エリート官僚はお見合い妻と初夜に愛を契り合う
「明るい場所に出ると、また一段と綺麗だな」
「えっ?」
「綺麗だと言ったんだ。世界一」
腕を組んだ時成さんにエスコートされながら、ガーデンの小さな階段を上る途中、時成さんが恥ずかしげもなく言った。
うれしい反面、彼らしくない素直な褒め言葉にちょっぴり驚く。
「もしかして、これから雨でも降るんじゃ……」
「お前な。そういうこと言うなら、二度と褒めてやらない」
こんな日でも相変わらず軽口を叩き合い、クスクス笑う。
時成さんの隣にいると、本当に毎日笑顔が絶えない。これからもずっと、そんな日々を送っていけたらと思う。
「それでは、お願いします」
階段の最上段で、小さなブーケを手にくるりと招待客に背を向ける。

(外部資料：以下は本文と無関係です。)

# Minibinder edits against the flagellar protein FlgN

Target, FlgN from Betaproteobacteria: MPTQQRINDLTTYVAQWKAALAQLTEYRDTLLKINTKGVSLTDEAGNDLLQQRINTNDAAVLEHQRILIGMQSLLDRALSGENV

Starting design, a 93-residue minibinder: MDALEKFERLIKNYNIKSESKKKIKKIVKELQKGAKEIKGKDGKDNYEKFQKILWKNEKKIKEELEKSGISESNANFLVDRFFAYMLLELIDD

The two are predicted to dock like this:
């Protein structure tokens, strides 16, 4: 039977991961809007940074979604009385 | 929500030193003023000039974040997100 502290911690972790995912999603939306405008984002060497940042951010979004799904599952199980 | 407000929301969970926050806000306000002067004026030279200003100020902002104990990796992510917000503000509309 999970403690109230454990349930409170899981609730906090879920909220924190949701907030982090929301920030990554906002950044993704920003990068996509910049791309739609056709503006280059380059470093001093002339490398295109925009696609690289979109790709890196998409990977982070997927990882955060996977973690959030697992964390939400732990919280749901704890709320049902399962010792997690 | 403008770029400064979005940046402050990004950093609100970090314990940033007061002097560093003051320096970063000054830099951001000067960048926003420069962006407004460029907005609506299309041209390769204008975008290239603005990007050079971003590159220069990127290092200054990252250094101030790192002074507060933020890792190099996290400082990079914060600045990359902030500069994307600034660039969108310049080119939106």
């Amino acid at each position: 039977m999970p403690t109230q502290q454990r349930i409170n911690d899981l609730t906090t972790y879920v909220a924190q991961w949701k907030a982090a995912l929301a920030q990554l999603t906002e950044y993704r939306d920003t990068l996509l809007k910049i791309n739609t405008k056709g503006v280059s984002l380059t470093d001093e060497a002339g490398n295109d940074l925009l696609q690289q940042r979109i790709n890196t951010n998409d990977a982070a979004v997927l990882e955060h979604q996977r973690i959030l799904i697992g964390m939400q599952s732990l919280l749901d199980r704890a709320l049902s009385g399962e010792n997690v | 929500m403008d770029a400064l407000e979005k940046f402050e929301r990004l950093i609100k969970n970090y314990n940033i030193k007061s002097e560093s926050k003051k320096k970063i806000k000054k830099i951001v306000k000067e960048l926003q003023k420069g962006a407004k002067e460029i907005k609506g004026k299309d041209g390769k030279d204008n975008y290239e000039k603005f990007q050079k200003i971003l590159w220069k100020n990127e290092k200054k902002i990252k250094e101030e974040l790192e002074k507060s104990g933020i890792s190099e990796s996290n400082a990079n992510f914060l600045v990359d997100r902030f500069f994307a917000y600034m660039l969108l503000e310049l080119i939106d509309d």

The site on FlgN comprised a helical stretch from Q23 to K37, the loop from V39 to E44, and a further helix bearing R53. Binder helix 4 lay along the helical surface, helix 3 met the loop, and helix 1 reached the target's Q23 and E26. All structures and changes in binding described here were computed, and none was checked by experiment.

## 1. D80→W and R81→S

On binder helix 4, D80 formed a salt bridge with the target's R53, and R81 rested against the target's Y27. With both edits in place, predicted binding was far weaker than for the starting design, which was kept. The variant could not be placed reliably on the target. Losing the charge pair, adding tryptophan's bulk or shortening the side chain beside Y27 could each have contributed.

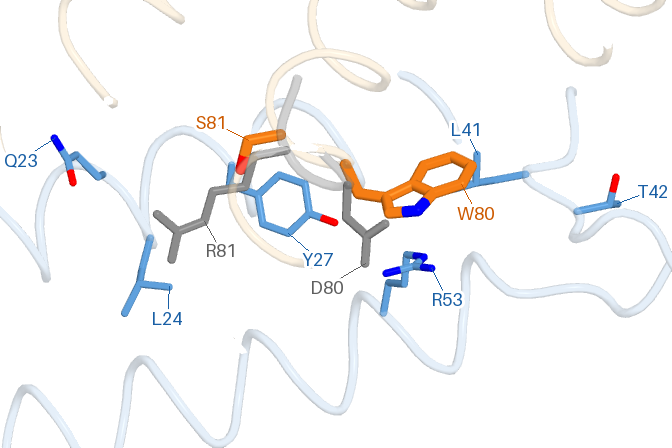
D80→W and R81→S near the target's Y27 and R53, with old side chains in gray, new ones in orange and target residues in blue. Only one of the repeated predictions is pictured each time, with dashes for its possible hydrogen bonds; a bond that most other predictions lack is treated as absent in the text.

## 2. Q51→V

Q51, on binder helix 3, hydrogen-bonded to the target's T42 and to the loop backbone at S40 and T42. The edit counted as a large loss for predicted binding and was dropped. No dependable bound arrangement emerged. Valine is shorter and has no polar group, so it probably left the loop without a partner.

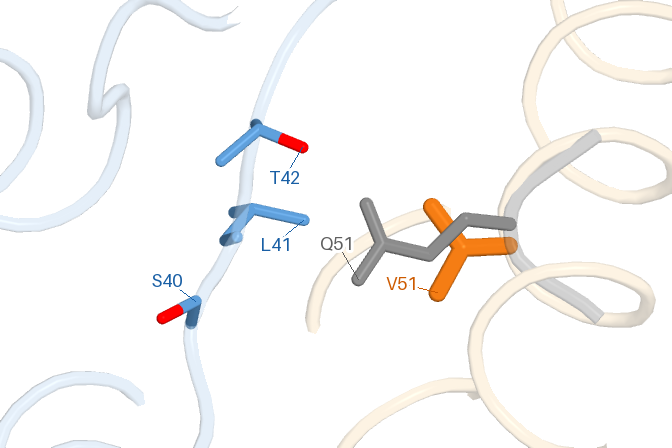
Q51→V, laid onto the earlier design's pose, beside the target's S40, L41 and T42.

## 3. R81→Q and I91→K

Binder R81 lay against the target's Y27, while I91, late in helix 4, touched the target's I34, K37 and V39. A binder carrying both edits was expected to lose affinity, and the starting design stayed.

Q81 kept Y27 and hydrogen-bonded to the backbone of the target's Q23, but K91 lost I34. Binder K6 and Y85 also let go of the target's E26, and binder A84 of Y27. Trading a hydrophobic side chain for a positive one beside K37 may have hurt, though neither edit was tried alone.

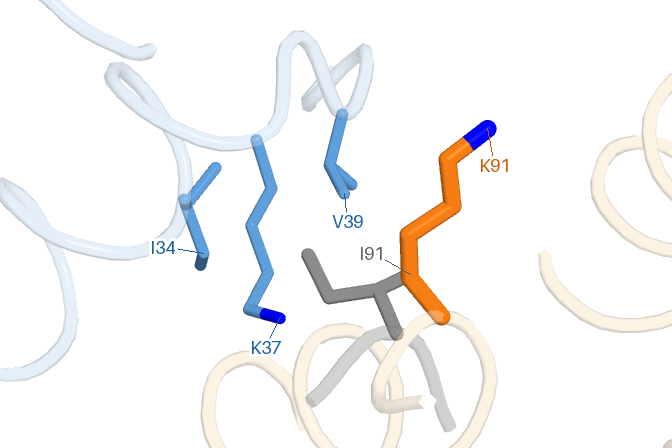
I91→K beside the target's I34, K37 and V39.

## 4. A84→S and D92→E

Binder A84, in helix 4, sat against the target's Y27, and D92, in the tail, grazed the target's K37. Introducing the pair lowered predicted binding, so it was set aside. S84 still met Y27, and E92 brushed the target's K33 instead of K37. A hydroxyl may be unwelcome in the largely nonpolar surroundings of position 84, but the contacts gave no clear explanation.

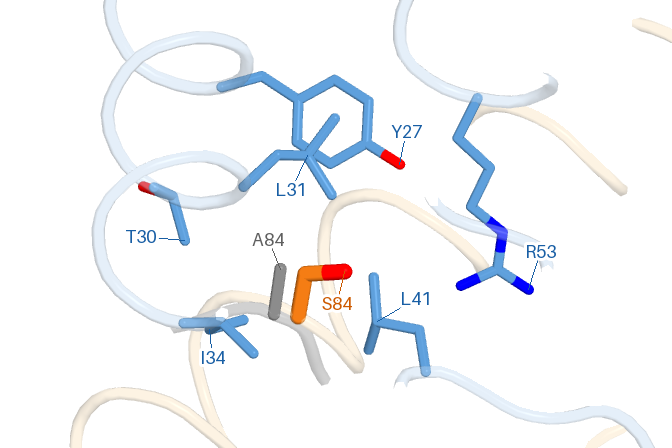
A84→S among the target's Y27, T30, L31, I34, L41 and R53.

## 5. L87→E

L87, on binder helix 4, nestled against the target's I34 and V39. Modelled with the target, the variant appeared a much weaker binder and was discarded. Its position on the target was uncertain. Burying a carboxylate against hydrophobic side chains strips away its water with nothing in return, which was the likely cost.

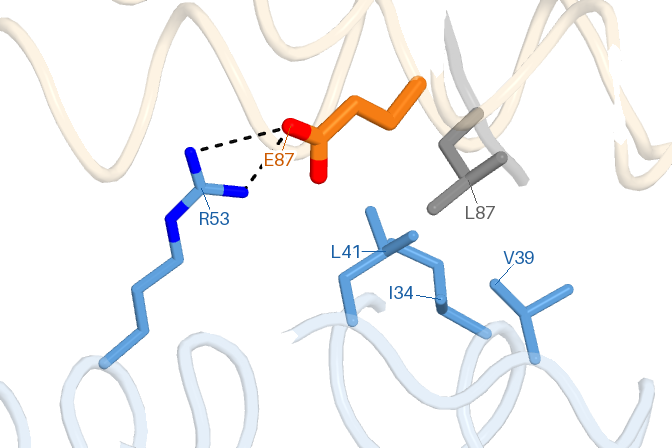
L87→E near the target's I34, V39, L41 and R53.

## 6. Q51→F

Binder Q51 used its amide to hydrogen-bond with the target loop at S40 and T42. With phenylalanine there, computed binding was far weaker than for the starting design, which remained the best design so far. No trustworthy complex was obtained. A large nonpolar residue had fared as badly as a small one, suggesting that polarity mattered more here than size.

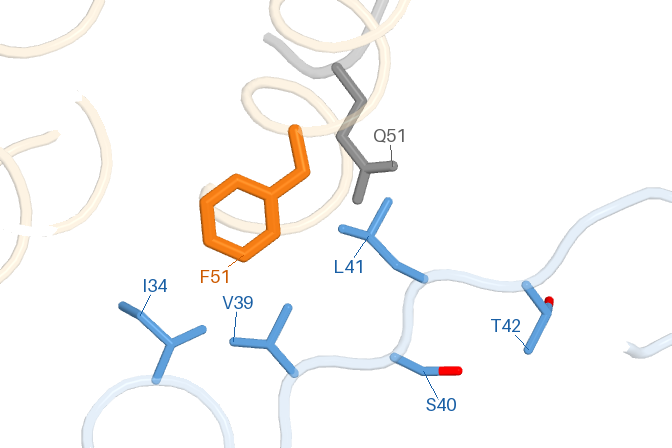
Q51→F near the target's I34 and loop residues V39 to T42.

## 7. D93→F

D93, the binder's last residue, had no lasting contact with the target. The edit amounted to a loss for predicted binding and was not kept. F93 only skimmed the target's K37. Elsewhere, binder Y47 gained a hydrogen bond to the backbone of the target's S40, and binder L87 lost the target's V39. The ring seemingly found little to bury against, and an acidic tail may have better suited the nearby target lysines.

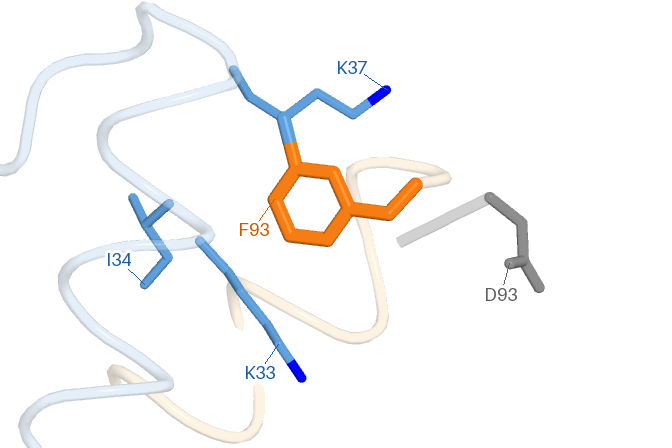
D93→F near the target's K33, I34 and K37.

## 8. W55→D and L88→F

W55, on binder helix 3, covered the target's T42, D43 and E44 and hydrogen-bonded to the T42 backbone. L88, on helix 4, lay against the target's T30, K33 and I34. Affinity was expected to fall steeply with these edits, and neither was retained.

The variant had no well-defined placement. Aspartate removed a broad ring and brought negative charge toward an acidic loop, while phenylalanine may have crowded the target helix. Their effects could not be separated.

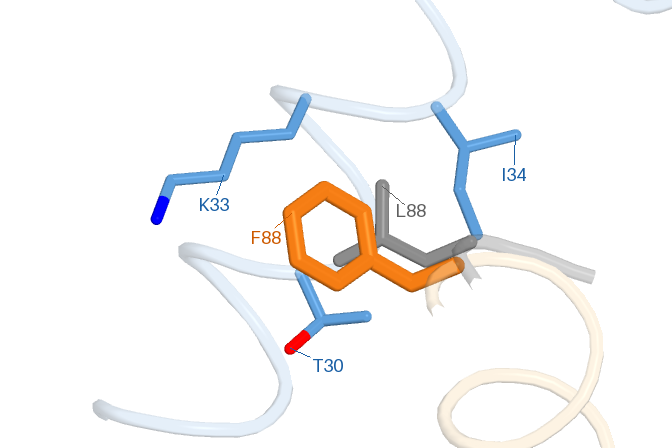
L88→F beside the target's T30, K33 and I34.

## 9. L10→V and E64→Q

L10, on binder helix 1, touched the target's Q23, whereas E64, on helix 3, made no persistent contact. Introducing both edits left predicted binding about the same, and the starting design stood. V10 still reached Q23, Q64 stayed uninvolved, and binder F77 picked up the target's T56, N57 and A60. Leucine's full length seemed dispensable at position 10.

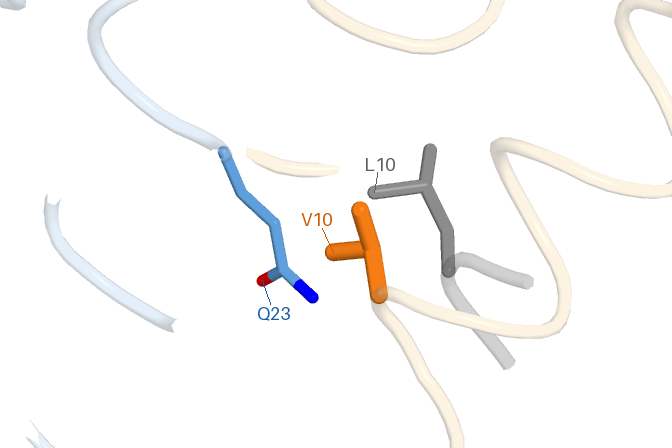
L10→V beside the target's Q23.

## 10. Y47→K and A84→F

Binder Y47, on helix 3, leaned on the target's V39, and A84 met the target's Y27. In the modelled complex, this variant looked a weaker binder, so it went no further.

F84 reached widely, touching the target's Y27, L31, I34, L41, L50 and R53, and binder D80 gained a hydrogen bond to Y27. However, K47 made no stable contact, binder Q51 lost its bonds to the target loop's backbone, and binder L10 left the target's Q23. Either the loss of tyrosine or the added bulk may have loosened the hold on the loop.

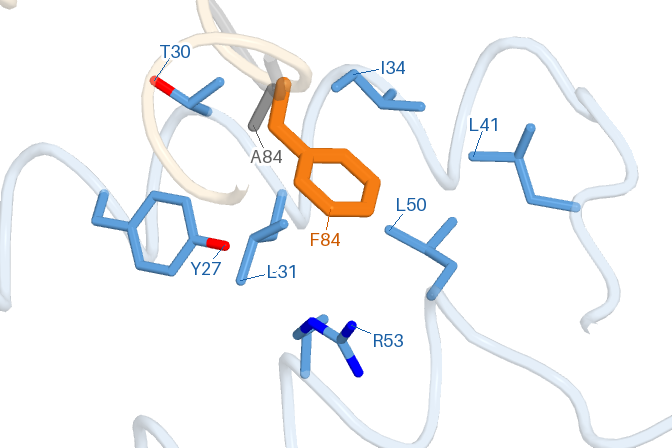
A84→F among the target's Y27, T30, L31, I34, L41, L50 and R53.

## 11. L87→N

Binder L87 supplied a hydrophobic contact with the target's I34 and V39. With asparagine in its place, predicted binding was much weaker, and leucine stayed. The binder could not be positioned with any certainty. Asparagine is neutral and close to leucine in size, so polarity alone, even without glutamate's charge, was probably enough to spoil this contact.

司会進行の合図で、私は思い切りブーケを後ろに放り投げた。
パッと振り向いた時、ブーケをしっかり両手で受け止めていたのは……なぜか若い女性の集団に紛れ込んでいた、柳澤さん。
「よしっ! これで俺も幸せになれるぞう!」
本気の喜びを爆発させてガッツポーズを決めた彼に、周囲の女性客が苦笑している。
必死すぎて、逆に幸せが遠ざかったのではないだろうか。
そう心配していたら、隣で時成さんも呆れた顔をしていたので、目を合わせた私たちはおかしくなって、またたくさん笑った。